RECORDS TO PROCESS:
════════════════

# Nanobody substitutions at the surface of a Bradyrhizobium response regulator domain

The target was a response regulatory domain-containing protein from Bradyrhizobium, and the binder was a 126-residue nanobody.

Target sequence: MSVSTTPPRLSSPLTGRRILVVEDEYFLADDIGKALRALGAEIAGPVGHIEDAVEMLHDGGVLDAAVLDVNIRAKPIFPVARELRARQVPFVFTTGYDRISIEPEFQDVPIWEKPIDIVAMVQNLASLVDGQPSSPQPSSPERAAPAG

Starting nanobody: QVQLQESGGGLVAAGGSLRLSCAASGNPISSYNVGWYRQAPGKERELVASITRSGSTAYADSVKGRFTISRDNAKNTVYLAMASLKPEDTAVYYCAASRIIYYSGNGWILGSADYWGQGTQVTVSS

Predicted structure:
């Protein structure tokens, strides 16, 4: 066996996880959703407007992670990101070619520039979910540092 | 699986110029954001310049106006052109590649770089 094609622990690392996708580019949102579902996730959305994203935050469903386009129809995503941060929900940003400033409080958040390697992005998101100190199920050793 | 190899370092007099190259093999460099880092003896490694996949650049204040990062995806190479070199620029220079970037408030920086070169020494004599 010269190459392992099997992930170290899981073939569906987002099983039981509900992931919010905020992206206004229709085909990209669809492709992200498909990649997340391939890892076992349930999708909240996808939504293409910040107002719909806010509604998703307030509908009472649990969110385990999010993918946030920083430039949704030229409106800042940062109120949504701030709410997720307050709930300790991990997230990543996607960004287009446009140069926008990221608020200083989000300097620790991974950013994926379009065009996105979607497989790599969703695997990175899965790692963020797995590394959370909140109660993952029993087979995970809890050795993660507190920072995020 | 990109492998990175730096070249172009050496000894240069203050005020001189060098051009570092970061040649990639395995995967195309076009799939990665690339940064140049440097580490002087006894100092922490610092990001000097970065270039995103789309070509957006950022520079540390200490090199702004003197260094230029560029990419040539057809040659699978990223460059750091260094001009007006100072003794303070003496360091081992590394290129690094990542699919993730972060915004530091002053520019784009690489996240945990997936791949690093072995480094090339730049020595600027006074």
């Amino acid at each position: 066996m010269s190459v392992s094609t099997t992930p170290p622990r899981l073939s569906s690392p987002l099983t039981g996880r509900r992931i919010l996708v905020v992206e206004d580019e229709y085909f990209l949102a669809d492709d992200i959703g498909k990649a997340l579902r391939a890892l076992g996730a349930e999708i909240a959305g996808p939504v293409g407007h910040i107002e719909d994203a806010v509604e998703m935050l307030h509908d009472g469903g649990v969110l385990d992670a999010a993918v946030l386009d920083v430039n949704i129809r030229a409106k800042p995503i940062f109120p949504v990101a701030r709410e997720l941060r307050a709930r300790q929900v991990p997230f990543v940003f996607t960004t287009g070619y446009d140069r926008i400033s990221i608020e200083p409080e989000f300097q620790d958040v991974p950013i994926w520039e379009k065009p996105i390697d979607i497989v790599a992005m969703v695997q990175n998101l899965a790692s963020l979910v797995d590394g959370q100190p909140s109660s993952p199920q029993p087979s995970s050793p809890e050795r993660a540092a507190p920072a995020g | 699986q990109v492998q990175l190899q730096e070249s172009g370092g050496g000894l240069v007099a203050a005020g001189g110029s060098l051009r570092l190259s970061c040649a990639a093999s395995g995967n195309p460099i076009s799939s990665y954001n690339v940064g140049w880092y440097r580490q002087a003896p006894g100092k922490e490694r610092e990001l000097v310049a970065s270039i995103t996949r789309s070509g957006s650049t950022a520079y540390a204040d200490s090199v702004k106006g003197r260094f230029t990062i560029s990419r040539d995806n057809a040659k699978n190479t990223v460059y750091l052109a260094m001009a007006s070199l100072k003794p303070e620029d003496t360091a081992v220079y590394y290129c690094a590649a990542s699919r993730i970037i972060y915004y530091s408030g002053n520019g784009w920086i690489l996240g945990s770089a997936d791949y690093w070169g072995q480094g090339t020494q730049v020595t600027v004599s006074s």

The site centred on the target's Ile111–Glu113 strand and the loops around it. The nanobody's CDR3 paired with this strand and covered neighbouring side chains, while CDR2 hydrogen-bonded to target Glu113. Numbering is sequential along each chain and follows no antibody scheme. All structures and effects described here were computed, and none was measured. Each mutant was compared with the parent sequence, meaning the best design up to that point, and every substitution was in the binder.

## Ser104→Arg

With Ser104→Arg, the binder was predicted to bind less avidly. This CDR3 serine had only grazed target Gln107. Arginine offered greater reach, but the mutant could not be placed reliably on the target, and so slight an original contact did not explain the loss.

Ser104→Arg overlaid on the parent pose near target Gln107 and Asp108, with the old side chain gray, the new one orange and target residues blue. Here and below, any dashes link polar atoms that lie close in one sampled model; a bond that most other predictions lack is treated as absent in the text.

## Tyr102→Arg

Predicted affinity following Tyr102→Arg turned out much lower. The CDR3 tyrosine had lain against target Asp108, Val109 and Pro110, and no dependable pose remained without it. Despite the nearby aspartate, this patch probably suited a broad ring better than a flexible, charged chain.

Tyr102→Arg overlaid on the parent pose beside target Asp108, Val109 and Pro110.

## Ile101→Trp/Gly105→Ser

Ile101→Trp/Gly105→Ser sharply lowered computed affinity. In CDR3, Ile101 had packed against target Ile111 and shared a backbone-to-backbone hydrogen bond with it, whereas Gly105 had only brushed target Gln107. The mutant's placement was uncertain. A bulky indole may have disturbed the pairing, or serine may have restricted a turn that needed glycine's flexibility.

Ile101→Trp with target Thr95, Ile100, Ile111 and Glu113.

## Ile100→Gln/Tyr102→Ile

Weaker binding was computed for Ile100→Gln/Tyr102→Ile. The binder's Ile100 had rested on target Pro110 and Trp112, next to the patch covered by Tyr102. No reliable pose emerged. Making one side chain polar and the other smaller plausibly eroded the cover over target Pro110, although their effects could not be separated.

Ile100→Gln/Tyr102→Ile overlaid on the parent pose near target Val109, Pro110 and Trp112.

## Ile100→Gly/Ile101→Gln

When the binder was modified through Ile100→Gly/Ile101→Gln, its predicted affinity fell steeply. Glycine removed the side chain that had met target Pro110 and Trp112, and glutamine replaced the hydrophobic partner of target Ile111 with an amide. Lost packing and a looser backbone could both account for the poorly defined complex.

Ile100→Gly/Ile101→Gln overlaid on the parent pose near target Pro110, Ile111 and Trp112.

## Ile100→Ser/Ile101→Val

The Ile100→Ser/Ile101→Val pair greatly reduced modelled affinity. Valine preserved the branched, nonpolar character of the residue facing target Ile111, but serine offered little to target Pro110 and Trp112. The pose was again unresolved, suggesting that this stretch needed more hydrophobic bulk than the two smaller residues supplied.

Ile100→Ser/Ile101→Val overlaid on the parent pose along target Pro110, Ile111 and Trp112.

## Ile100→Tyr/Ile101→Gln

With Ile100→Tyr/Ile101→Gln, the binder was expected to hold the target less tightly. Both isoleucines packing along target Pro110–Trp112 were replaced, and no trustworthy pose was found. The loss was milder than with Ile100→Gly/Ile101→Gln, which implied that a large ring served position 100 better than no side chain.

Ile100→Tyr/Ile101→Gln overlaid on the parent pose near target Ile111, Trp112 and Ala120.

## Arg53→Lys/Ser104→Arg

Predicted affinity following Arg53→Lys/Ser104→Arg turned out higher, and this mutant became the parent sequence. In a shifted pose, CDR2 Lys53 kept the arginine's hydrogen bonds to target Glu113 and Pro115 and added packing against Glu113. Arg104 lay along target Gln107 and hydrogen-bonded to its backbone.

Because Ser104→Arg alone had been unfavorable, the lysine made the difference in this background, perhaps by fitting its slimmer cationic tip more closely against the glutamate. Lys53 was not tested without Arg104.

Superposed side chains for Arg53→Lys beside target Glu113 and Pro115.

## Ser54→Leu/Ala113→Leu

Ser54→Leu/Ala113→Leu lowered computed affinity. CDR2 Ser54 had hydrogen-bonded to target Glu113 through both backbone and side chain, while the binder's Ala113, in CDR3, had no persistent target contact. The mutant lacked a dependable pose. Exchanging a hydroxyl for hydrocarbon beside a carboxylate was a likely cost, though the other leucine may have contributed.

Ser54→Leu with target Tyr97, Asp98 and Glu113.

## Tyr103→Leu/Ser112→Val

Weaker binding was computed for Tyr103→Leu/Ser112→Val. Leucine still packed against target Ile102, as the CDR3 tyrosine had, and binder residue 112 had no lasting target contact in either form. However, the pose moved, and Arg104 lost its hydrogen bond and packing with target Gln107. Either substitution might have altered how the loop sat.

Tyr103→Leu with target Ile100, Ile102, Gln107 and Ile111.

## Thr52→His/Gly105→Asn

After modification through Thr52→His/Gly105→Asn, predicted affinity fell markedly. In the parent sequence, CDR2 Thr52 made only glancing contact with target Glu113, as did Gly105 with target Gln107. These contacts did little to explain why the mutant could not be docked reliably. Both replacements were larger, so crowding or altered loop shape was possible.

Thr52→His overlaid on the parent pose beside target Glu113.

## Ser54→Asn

════════════════

TRY IT: In the entries above, identify every line with the string "domain".

EXERCISE ANSWER:
# Nanobody substitutions at the surface of a Bradyrhizobium response regulator domain
The target was a response regulatory domain-containing protein from Bradyrhizobium, and the binder was a 126-residue nanobody.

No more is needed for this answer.